* [TASK INPUT]

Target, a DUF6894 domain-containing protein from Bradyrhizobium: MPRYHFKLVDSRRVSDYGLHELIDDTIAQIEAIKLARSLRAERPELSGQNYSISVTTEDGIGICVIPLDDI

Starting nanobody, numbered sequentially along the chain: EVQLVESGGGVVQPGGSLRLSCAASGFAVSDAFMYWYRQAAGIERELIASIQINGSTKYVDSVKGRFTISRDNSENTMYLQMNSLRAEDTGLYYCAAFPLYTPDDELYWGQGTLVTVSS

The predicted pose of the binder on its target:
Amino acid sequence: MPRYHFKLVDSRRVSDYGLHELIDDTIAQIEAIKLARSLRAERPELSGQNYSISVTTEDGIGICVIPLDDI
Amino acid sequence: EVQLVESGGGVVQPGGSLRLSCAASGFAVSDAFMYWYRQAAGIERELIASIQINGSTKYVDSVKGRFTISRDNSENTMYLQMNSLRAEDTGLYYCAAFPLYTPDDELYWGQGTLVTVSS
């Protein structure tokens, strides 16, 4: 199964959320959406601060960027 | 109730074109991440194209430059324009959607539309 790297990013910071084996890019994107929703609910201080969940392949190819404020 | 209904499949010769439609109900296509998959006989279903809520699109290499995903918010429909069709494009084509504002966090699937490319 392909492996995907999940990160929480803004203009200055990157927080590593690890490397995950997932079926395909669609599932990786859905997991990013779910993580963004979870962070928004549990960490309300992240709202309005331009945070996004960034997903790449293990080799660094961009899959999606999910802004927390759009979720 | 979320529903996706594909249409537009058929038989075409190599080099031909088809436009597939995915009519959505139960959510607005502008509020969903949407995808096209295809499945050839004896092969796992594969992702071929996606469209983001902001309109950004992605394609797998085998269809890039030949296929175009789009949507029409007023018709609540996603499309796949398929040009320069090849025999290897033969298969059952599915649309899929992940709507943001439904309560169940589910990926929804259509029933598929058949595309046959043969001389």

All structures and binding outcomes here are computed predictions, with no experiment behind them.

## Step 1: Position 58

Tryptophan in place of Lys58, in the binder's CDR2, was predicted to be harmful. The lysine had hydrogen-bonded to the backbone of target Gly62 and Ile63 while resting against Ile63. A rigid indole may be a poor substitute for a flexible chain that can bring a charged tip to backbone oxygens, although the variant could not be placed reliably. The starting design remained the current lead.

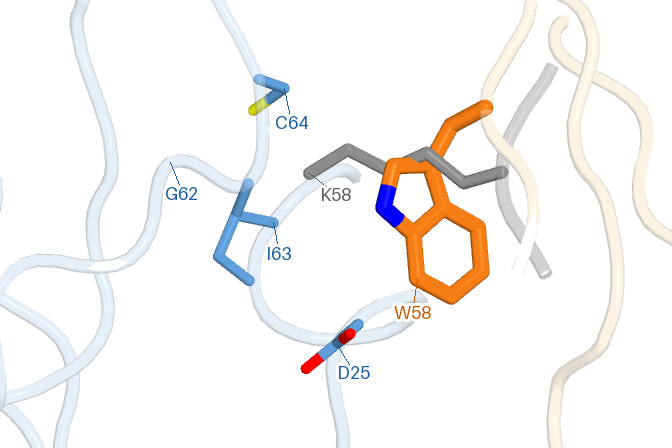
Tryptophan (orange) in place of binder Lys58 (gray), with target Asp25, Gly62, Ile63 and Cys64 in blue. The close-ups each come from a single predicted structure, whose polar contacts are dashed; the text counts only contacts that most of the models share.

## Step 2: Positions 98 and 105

* [EXERCISE] Exactly the lines from the one that contains "## Step 1: Position 58" through the last line of the records should be set down, and the pictures should be dropped.

* [EXERCISE OUTPUT]
## Step 1: Position 58

Tryptophan in place of Lys58, in the binder's CDR2, was predicted to be harmful. The lysine had hydrogen-bonded to the backbone of target Gly62 and Ile63 while resting against Ile63. A rigid indole may be a poor substitute for a flexible chain that can bring a charged tip to backbone oxygens, although the variant could not be placed reliably. The starting design remained the current lead.

Tryptophan (orange) in place of binder Lys58 (gray), with target Asp25, Gly62, Ile63 and Cys64 in blue. The close-ups each come from a single predicted structure, whose polar contacts are dashed; the text counts only contacts that most of the models share.

## Step 2: Positions 98 and 105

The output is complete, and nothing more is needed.